### Task brief
Among the entries that follow, tally the lines with the string "orange". Give no more than the number.

### Collected data
§ §

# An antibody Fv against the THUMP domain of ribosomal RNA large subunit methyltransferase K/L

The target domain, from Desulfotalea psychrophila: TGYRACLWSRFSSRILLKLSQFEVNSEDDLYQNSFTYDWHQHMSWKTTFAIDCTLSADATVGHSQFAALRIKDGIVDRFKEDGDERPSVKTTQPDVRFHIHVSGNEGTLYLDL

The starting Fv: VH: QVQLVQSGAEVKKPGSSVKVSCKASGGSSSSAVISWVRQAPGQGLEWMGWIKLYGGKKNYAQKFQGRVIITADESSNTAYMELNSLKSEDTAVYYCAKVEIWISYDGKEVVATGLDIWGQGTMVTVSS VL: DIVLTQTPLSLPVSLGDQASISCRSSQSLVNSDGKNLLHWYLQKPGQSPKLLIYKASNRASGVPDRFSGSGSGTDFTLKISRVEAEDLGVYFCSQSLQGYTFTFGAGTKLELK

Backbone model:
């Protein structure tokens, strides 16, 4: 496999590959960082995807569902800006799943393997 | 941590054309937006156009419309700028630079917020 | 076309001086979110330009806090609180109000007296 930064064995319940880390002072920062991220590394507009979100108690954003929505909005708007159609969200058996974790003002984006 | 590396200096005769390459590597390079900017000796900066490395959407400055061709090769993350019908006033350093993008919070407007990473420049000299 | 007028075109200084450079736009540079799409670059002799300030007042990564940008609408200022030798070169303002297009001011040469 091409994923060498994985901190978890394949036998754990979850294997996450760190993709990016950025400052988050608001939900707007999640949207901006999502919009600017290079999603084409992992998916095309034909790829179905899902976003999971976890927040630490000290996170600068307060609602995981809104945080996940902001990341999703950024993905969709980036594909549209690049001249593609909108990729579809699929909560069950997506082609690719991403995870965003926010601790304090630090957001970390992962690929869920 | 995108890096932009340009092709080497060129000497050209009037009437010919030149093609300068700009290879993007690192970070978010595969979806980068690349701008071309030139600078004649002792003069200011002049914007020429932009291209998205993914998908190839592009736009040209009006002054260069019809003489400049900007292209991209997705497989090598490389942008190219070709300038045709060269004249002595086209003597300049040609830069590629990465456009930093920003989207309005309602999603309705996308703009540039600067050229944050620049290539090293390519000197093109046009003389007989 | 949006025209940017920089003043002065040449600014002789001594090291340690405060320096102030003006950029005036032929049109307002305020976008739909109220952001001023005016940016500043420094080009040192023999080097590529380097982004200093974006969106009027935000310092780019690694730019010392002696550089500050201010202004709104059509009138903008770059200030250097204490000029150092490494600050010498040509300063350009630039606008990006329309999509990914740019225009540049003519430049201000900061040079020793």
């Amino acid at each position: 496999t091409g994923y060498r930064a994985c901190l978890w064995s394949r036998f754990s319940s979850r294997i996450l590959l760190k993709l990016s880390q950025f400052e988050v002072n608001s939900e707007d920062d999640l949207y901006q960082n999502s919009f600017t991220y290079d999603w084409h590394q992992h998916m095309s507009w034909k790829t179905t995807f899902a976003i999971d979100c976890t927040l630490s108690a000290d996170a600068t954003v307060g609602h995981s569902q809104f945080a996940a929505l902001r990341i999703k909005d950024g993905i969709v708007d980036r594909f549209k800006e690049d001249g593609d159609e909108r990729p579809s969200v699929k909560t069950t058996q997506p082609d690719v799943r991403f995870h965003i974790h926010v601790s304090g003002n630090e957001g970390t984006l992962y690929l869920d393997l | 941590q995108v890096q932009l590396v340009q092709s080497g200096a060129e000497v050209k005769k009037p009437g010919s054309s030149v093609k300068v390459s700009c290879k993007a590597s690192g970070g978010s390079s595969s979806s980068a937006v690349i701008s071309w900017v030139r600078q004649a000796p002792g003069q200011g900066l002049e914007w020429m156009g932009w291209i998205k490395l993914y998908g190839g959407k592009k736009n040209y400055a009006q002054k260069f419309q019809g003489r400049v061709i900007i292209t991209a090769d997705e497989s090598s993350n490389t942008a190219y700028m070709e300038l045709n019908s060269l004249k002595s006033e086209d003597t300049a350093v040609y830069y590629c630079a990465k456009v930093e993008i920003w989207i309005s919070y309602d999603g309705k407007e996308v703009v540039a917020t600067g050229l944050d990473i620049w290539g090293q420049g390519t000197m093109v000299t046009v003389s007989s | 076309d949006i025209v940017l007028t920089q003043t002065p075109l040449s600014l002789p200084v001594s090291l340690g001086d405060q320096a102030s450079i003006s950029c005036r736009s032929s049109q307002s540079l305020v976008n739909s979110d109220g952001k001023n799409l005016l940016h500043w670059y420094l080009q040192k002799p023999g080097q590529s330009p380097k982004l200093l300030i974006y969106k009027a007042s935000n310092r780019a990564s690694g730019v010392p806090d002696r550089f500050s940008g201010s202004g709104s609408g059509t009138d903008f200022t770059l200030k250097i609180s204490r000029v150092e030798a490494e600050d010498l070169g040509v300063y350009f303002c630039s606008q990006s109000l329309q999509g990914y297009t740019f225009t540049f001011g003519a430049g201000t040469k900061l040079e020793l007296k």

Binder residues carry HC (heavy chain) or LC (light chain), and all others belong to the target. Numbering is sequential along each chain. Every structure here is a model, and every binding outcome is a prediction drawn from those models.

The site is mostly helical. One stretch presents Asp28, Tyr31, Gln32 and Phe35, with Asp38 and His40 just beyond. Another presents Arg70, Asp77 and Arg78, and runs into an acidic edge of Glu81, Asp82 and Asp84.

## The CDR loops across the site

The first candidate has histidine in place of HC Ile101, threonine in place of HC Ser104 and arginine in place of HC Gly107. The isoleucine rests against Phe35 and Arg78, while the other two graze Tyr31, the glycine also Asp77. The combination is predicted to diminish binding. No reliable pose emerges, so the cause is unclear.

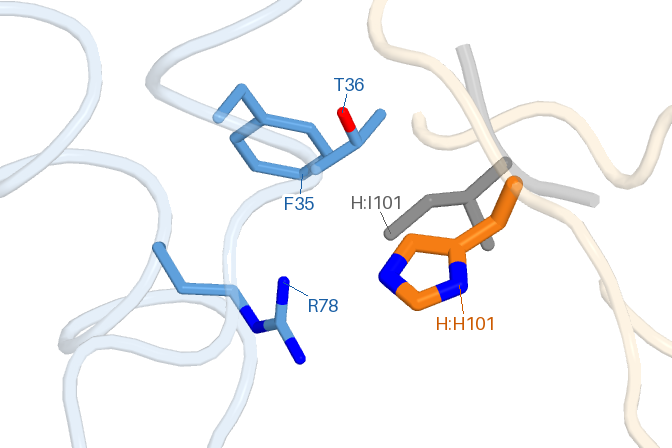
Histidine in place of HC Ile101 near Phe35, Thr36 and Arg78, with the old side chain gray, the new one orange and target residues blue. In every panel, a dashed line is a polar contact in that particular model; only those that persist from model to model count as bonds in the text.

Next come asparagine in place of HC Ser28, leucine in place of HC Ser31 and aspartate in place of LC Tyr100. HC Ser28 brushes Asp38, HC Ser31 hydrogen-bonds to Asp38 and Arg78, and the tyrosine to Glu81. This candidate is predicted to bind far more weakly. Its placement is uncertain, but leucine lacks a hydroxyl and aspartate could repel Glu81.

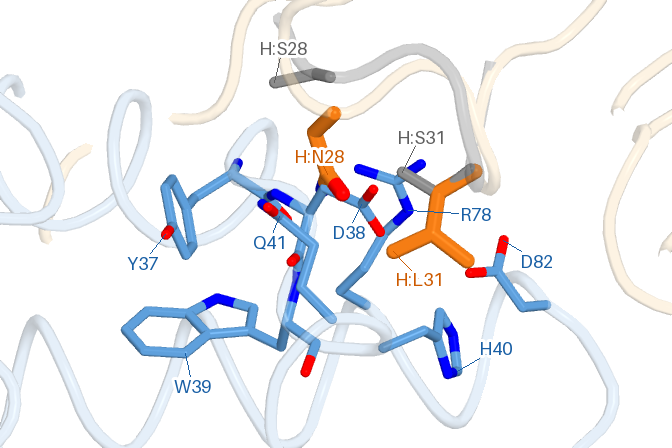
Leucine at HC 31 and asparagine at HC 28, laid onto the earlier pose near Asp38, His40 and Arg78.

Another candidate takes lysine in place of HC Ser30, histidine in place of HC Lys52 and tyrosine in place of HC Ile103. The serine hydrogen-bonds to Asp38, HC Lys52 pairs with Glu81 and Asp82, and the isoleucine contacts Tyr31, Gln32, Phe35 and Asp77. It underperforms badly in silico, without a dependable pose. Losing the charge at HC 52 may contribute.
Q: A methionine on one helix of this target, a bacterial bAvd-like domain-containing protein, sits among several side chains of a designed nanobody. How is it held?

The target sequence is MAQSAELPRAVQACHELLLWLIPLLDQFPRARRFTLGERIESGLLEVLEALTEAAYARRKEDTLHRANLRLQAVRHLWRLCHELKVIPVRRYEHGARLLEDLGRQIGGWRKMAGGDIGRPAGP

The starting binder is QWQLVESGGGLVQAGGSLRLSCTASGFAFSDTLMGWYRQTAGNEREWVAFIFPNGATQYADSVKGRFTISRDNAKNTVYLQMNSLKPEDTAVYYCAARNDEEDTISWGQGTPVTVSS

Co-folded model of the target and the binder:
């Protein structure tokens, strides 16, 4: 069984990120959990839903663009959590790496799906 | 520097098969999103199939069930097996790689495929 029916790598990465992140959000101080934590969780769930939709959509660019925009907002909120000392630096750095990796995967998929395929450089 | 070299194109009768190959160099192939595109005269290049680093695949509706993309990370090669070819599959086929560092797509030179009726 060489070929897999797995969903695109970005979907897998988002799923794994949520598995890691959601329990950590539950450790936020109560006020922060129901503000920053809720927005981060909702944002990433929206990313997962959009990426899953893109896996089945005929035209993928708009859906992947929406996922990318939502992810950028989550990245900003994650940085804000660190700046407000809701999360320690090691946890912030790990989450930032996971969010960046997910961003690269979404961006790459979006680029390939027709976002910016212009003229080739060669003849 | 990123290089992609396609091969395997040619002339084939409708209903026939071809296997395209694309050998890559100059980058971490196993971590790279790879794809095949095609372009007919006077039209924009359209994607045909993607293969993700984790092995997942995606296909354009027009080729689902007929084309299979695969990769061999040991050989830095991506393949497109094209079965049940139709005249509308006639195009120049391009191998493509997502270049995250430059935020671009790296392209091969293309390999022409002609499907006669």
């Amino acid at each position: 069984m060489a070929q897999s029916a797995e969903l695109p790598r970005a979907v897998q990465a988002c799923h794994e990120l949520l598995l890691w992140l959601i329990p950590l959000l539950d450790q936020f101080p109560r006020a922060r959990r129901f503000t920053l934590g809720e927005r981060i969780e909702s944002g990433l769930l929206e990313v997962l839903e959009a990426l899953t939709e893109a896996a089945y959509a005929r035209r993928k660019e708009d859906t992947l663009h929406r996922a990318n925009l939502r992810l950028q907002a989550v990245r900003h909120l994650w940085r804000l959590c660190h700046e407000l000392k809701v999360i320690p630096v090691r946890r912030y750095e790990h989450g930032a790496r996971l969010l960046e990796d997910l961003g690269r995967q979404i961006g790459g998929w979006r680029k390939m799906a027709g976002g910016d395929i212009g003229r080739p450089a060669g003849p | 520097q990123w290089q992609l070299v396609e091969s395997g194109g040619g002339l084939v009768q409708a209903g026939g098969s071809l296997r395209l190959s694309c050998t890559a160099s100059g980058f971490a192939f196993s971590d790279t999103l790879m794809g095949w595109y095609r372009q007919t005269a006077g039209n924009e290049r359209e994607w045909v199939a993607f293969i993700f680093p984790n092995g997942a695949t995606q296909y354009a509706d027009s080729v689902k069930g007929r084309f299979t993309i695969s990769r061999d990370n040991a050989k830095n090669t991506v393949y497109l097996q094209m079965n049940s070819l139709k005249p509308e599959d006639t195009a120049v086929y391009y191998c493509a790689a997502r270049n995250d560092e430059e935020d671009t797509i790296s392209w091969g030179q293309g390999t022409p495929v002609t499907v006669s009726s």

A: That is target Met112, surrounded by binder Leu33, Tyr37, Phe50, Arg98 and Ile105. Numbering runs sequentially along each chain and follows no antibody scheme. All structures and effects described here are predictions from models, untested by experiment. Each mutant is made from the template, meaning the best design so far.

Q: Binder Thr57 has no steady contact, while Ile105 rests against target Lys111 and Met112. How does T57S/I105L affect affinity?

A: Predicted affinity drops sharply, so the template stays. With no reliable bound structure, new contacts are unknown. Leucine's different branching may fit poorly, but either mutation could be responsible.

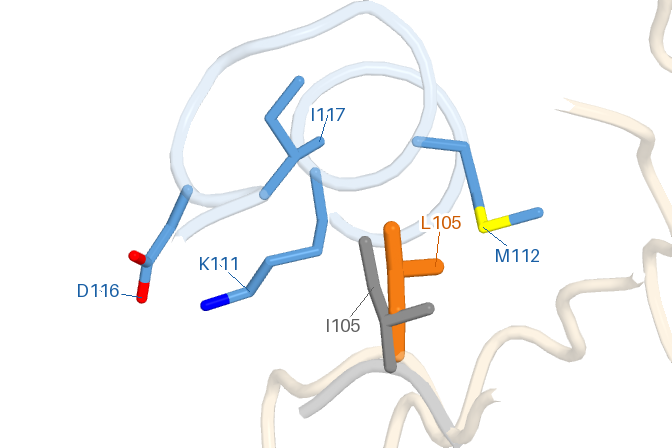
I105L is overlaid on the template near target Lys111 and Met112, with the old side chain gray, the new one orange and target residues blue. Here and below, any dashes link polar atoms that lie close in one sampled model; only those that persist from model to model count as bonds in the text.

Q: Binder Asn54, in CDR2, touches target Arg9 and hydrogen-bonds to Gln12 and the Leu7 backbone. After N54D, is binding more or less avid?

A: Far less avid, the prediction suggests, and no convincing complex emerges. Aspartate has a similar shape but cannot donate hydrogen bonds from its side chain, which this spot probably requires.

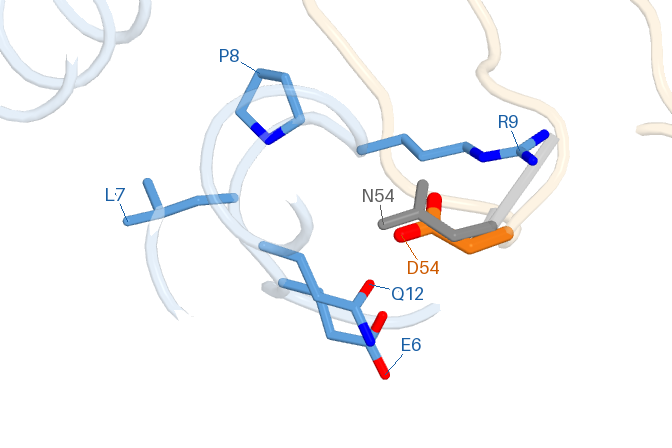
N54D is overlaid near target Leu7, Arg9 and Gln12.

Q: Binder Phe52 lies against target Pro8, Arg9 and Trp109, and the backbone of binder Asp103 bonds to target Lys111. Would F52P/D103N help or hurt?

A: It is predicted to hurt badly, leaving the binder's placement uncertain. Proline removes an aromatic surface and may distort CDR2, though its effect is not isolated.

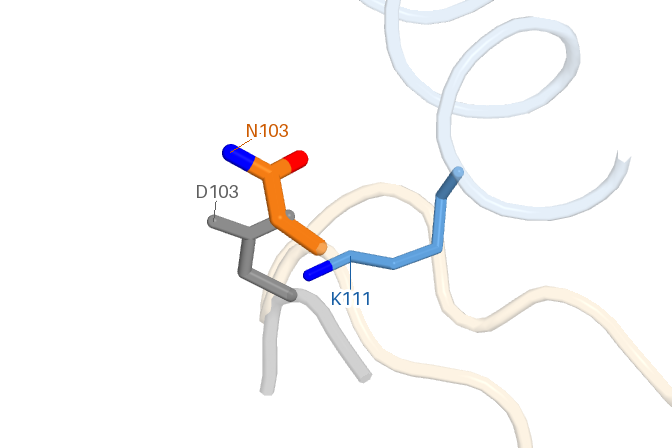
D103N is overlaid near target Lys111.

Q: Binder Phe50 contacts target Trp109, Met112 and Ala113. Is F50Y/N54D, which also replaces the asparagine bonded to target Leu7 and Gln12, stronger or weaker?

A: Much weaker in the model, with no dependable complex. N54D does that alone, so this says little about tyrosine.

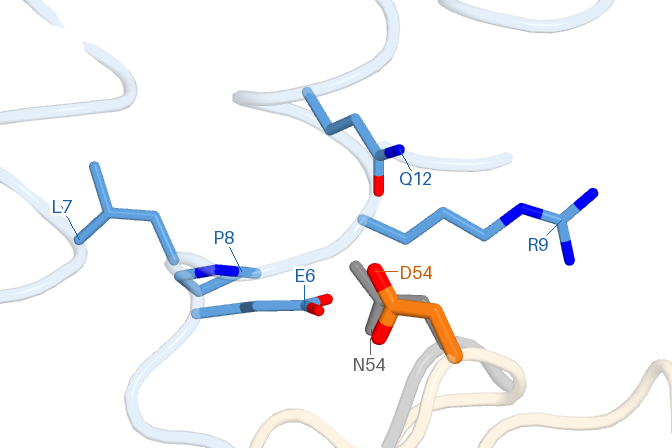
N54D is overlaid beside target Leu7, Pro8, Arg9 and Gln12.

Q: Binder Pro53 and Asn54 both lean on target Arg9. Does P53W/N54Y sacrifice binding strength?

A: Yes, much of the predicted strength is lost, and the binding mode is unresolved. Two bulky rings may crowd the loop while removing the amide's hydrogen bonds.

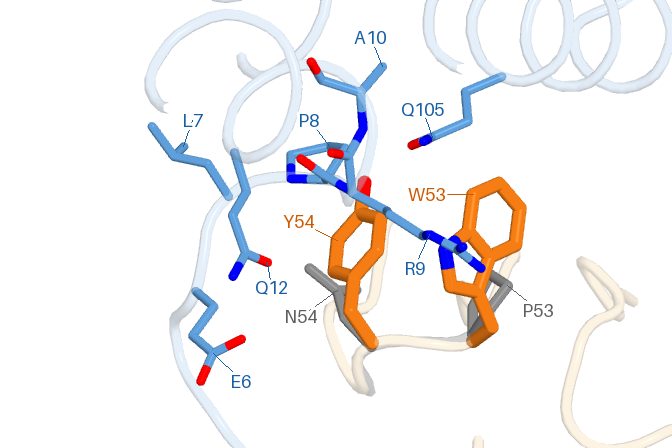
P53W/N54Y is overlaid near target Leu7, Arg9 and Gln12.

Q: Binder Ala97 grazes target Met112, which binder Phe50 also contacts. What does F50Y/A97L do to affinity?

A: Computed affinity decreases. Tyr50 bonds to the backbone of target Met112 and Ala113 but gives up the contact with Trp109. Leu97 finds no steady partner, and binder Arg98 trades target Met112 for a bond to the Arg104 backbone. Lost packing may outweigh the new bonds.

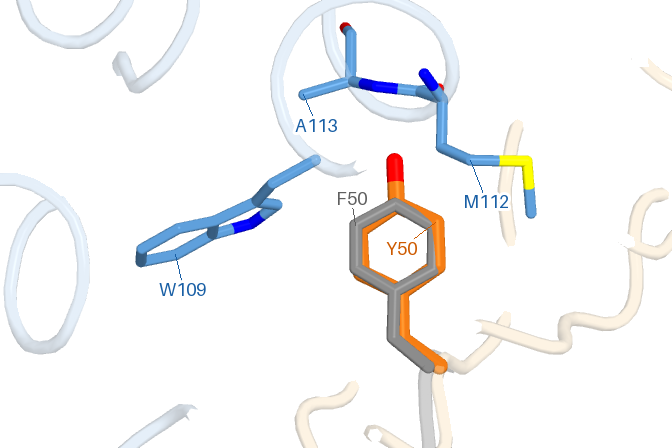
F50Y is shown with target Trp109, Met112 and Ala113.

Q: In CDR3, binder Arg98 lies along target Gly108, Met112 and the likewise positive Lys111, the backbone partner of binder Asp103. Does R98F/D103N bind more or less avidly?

§ §

### Problem solution
2